Collection entries:
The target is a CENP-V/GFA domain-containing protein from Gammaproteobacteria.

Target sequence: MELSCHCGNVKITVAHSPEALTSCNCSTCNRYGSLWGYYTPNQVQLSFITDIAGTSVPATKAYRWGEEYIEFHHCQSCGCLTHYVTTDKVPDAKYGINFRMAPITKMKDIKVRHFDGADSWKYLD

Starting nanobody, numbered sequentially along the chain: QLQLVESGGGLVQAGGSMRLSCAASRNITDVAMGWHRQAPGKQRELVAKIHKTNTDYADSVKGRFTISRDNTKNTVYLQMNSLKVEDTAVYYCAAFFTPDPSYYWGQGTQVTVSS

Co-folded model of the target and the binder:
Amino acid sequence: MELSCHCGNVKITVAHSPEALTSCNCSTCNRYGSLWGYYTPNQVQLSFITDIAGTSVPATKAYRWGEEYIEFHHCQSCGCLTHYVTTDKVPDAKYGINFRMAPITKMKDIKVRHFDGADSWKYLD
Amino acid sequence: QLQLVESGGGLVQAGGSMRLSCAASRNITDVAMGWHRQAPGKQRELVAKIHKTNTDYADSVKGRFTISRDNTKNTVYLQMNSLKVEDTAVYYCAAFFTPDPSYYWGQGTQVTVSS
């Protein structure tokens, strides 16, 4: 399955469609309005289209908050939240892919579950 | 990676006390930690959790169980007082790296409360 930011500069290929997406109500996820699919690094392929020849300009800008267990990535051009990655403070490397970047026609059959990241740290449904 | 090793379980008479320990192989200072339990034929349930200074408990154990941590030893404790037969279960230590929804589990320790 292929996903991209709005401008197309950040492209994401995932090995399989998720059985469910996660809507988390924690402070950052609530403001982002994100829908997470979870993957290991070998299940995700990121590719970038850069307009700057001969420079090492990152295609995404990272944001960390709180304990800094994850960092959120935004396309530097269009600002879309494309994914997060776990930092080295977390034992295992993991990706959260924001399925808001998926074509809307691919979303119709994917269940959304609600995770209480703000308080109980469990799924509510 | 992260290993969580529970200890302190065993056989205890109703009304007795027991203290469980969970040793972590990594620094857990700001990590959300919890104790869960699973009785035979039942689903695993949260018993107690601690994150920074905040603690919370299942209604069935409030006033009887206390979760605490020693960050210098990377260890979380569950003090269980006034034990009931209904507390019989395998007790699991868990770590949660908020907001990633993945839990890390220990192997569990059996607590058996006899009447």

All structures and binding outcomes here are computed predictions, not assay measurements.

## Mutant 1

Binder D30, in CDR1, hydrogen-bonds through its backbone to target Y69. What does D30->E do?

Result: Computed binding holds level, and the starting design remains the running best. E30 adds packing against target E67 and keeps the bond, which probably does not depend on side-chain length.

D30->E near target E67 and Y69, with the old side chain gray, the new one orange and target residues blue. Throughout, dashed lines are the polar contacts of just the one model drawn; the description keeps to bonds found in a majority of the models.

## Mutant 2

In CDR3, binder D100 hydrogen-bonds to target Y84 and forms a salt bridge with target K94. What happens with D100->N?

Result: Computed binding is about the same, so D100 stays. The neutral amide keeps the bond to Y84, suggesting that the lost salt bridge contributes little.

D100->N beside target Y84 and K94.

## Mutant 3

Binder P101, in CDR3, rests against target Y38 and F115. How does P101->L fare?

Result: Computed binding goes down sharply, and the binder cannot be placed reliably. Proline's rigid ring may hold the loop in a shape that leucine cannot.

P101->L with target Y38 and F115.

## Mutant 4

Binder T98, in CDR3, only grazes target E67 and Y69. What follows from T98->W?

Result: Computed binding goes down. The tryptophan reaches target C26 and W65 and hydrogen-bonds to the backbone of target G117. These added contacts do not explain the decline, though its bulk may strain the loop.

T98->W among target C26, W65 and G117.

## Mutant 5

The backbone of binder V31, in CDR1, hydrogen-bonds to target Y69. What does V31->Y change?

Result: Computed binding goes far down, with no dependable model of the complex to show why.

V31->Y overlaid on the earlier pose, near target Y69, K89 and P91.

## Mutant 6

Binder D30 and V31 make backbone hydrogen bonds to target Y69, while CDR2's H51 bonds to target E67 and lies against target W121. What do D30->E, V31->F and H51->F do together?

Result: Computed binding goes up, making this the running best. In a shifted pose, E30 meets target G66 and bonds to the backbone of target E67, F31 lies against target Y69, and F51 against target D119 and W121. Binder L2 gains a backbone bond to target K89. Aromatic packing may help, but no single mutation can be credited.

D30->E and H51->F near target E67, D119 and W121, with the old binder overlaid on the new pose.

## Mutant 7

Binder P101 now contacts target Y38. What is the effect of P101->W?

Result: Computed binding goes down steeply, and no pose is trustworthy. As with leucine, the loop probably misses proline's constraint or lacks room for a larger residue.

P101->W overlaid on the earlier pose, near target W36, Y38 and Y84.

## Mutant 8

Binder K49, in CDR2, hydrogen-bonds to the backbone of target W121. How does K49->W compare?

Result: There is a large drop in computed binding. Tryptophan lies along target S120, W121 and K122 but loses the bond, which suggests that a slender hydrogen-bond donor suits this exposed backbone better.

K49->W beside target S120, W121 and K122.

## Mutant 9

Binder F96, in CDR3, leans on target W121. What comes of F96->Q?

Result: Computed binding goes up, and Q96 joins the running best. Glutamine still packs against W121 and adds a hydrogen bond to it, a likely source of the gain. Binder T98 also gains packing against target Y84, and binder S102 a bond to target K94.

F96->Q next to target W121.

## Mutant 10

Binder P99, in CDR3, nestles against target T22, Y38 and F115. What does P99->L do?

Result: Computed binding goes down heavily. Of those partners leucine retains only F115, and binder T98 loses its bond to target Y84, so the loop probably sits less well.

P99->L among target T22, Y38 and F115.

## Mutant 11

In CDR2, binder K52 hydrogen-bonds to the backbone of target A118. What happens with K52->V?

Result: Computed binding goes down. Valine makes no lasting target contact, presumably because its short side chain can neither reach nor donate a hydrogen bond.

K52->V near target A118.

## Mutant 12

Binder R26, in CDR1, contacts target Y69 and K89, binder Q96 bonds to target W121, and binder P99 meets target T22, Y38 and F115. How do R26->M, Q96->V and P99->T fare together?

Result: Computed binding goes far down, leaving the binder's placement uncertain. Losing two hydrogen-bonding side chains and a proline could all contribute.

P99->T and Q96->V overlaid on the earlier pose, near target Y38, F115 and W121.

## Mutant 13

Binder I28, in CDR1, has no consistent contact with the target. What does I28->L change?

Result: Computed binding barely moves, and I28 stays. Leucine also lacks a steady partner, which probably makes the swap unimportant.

---

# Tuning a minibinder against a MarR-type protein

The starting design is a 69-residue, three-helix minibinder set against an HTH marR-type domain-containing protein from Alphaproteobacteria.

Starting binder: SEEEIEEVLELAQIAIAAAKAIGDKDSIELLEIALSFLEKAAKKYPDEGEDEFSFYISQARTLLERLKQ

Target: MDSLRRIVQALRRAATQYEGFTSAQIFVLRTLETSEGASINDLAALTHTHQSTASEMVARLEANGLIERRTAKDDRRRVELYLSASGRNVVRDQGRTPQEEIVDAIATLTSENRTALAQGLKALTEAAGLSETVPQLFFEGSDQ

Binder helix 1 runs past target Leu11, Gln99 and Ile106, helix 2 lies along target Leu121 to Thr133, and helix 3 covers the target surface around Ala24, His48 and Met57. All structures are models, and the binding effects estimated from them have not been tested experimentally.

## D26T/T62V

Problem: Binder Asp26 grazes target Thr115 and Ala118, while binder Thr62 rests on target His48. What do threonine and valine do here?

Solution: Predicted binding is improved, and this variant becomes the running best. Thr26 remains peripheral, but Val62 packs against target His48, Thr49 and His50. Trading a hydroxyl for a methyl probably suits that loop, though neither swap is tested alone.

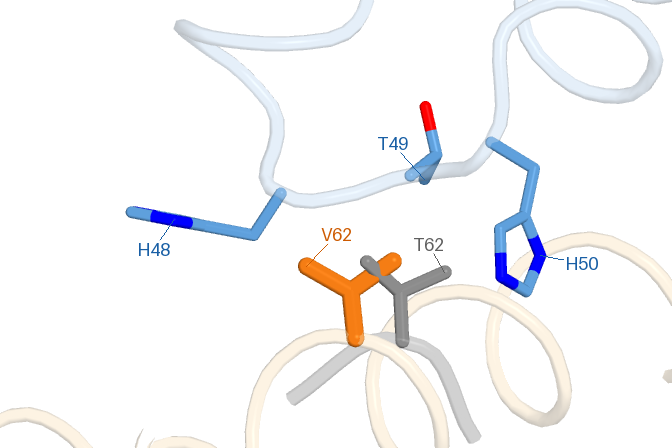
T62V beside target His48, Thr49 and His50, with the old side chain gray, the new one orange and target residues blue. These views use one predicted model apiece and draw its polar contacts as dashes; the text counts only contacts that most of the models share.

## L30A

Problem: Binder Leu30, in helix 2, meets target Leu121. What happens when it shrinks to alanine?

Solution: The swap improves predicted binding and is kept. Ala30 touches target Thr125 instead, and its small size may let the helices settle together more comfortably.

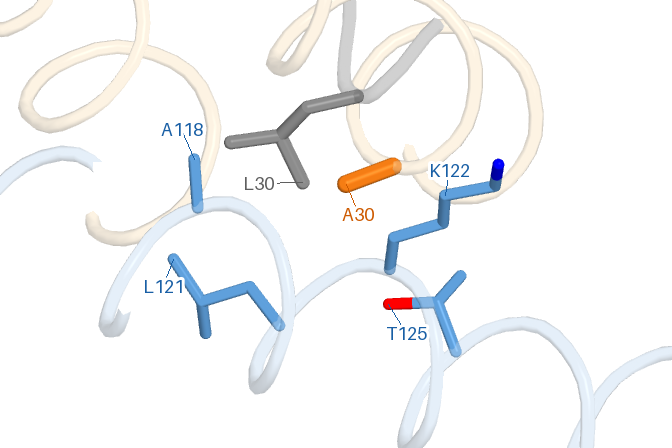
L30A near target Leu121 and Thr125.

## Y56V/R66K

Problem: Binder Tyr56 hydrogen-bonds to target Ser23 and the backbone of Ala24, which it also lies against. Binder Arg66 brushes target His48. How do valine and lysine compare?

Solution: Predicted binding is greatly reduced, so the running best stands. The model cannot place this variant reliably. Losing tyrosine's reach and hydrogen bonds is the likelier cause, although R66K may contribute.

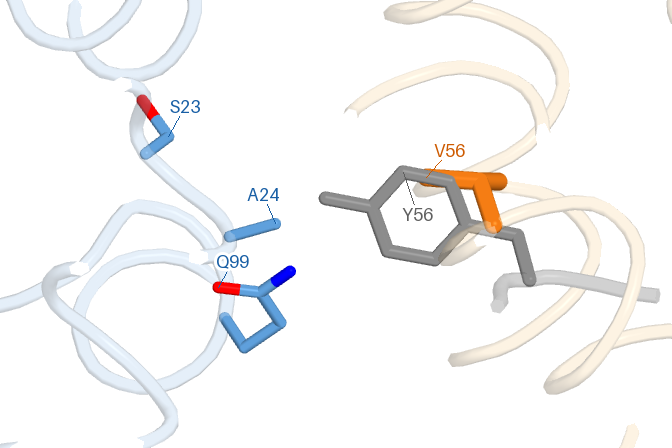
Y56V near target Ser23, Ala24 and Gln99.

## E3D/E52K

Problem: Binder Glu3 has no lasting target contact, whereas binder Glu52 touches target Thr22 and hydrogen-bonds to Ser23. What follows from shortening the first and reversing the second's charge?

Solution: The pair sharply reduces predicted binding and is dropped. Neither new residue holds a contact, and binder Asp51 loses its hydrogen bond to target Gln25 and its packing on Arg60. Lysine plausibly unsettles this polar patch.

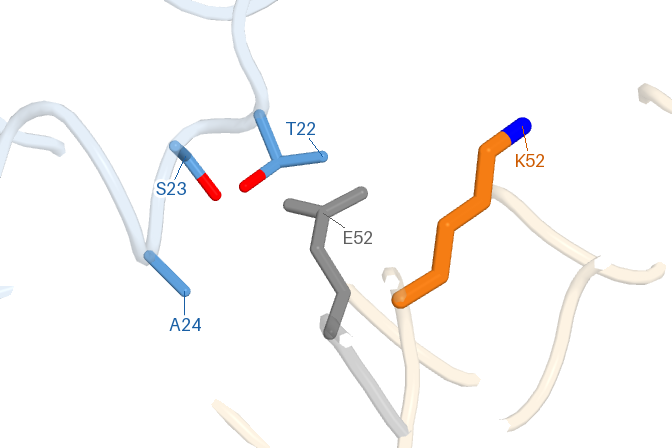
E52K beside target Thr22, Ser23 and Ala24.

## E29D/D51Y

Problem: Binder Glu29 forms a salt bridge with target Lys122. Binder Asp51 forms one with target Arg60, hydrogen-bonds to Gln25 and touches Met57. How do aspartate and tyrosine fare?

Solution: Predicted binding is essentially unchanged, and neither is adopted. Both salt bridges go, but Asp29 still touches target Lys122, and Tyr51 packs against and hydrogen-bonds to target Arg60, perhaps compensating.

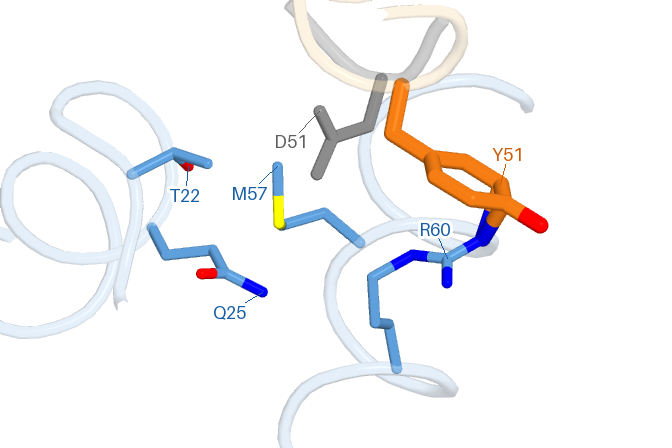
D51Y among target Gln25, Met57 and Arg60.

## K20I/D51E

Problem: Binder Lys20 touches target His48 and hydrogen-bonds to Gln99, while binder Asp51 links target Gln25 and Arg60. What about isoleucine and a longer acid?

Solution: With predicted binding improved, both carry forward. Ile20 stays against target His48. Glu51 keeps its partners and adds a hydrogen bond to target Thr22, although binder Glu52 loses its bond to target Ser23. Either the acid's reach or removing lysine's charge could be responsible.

What you need to do: There is a run of lines above from the one with "K49->W beside target S120, W121 and K122." to the one with "Result: Computed binding barely"; print exactly that run, both ends included, and nothing else.

Exercise answer:
K49->W beside target S120, W121 and K122.

## Mutant 9

Binder F96, in CDR3, leans on target W121. What comes of F96->Q?

Result: Computed binding goes up, and Q96 joins the running best. Glutamine still packs against W121 and adds a hydrogen bond to it, a likely source of the gain. Binder T98 also gains packing against target Y84, and binder S102 a bond to target K94.

F96->Q next to target W121.

## Mutant 10

Binder P99, in CDR3, nestles against target T22, Y38 and F115. What does P99->L do?

Result: Computed binding goes down heavily. Of those partners leucine retains only F115, and binder T98 loses its bond to target Y84, so the loop probably sits less well.

P99->L among target T22, Y38 and F115.

## Mutant 11

In CDR2, binder K52 hydrogen-bonds to the backbone of target A118. What happens with K52->V?

Result: Computed binding goes down. Valine makes no lasting target contact, presumably because its short side chain can neither reach nor donate a hydrogen bond.

K52->V near target A118.

## Mutant 12

Binder R26, in CDR1, contacts target Y69 and K89, binder Q96 bonds to target W121, and binder P99 meets target T22, Y38 and F115. How do R26->M, Q96->V and P99->T fare together?

Result: Computed binding goes far down, leaving the binder's placement uncertain. Losing two hydrogen-bonding side chains and a proline could all contribute.

P99->T and Q96->V overlaid on the earlier pose, near target Y38, F115 and W121.

## Mutant 13

Binder I28, in CDR1, has no consistent contact with the target. What does I28->L change?

Result: Computed binding barely moves, and I28 stays. Leucine also lacks a steady partner, which probably makes the swap unimportant.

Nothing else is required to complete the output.